Who really wants to take care of old people anyway?
I’ve spent the past day, or so, taking care of my grandparents. (My grandpa is 88 and grandma is 85.) They have a lot of needs, most of which involve driving, keeping them vertical (when appropriate) or horizontal (again, when appropriate), walking slowly, listening to the same story several times, answering the same question several times, and taking them to an endless number of medical appointments. I’d venture a guess that anyone who has shared this experience would consider my 48 hours pretty mild by comparison. No wound care, no bathing (actually, no assistance in the bathroom whatsoever). Basically, I just needed to be here.
What is our responsibility to our aging parents and grandparents? Much ink has been spilled over the impending retirement of the baby boomers.

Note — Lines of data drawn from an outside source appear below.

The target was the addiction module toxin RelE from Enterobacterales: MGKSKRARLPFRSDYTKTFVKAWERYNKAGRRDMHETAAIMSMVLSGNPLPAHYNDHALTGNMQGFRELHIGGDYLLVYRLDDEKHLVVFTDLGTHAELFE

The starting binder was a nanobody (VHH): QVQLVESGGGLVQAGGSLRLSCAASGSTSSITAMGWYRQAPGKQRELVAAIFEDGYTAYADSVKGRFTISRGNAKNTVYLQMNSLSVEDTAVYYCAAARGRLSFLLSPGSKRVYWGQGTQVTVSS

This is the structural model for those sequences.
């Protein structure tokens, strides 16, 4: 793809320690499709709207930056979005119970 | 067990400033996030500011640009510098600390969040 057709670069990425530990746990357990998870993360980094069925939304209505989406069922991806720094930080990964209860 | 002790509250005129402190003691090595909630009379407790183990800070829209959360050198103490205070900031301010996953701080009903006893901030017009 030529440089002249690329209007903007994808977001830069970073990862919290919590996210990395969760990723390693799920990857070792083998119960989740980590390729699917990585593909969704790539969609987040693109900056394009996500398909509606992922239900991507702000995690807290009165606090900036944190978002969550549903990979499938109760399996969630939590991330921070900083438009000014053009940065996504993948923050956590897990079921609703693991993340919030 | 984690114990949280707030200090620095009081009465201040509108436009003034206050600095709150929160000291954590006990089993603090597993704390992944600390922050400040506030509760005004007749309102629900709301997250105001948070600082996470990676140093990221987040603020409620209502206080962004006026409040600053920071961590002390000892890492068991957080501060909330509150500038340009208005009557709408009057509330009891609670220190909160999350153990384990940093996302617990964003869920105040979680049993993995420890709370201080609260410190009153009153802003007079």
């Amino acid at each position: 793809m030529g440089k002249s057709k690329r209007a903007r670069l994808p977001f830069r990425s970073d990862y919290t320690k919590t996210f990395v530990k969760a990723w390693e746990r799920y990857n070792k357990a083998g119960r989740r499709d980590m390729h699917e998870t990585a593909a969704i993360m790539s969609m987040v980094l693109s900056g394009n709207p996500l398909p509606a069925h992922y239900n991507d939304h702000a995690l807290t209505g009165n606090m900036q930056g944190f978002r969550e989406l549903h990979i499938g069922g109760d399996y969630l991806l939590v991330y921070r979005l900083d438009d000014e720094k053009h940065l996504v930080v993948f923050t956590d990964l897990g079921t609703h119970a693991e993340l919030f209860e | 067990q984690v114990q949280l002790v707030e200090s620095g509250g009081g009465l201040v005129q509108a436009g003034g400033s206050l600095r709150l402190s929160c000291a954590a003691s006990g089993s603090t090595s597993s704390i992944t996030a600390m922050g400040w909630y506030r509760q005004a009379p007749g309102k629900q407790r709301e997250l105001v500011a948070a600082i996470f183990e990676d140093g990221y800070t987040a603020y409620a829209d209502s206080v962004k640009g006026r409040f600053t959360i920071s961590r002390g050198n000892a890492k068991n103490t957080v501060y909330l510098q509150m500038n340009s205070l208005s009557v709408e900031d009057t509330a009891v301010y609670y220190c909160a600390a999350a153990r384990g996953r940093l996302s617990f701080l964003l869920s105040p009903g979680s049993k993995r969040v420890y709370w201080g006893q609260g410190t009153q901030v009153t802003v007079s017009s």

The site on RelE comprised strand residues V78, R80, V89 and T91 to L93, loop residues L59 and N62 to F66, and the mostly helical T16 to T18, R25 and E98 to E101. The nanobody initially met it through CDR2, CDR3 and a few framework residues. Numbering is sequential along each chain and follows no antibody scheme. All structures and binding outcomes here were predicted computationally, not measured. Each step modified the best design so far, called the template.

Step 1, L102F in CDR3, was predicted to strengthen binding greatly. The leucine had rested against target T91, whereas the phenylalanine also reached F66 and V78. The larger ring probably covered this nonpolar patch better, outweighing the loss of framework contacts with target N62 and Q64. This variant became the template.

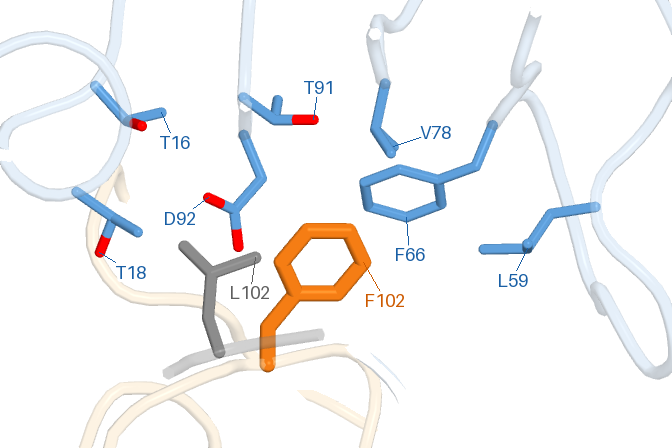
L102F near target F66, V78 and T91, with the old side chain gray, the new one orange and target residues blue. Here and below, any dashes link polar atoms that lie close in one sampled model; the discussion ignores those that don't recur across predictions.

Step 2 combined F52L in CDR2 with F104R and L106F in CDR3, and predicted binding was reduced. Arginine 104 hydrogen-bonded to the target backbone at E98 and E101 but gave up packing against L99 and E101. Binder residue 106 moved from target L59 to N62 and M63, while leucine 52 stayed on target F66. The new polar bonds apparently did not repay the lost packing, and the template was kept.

If they are just retiring, that means that their parents are also just beginning to enter nursing homes, hospitals, and funeral homes. What about them?
The boomers have a big responsibility on their hands. How they treat their parents will set the precedent of how they will be treated by the next generation.

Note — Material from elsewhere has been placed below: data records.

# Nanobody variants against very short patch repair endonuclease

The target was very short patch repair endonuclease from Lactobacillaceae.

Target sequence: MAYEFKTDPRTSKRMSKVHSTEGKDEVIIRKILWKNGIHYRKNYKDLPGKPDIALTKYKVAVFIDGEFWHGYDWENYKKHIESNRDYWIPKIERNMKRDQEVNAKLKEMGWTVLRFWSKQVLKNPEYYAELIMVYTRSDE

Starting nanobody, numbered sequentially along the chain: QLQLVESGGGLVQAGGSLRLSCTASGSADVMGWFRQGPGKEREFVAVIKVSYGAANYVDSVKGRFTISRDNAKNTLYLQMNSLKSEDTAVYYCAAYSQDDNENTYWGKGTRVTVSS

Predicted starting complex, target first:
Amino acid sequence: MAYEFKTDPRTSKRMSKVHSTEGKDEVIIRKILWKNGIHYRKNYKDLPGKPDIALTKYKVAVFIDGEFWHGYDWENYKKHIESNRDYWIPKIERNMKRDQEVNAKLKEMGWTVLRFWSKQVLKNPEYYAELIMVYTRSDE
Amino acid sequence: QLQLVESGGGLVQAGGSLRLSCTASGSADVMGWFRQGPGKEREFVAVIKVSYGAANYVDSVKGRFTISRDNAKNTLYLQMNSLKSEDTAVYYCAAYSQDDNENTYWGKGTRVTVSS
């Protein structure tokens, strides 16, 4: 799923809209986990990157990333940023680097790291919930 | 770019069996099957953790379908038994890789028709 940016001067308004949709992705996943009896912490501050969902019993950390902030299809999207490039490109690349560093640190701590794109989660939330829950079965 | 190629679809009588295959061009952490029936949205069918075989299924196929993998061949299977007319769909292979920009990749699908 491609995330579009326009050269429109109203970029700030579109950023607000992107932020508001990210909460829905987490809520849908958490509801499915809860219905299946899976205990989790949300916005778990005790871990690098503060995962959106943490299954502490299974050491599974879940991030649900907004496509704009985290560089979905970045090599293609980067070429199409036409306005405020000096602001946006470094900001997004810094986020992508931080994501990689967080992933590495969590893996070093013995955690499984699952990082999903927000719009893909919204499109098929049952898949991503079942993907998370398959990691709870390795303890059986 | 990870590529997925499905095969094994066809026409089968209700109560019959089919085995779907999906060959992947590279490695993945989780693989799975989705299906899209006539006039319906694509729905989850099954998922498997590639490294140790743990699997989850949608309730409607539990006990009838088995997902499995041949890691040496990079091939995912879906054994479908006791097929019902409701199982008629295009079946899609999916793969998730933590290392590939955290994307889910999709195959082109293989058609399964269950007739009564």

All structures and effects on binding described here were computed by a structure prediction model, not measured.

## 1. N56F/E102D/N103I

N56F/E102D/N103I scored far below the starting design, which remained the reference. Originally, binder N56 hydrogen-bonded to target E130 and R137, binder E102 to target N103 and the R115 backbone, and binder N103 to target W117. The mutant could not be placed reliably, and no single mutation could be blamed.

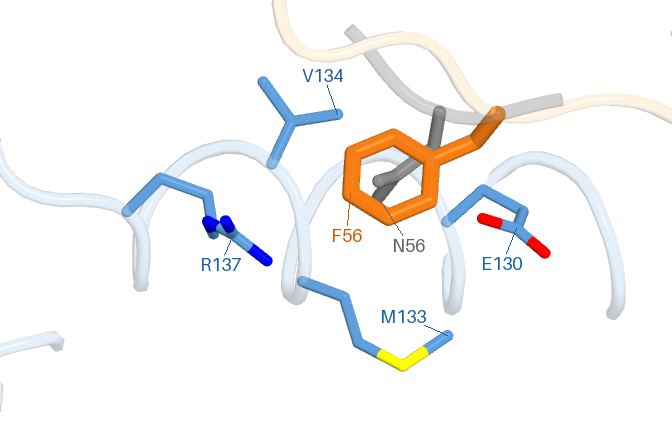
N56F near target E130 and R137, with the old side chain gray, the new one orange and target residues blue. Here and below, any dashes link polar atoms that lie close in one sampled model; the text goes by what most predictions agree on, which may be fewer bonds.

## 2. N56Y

Every student of Luther’s Small Catechism learns that “honor your father and your mother” means that we should “fear and love God so that we do not despise or anger our parents or other authorities, but honor them, serve and obey them, love and cherish them.”
When we were young, we honored them by receiving their care for us. As they age, we honor them by caring for their needs.
When we were young, our parents sacrificed many of their comforts and priorities because of their love for us. As they age, we honor them by making sacrifices for them.
When we were young they made difficult decisions and cared for us in ways that we thought were unfair or even cruel. As they age, we honor them by making difficult decisions and caring for them even when they feel we are being unfair or cruel.
The bottom line is, when they are a danger on the road, take the keys away; when it is too dangerous for them to live alone, they need to move; when you become more their nurse or maid than son or daughter, it is time to make arrangements for professionals to care for their special needs so that when you visit them you can be their son or daughter, grandson or granddaughter, and treasure your fleeting time with them.
Most importantly, make sure that they are receiving proper spiritual care.
- Take them to church, even if they don’t want to go. (Sound familiar?)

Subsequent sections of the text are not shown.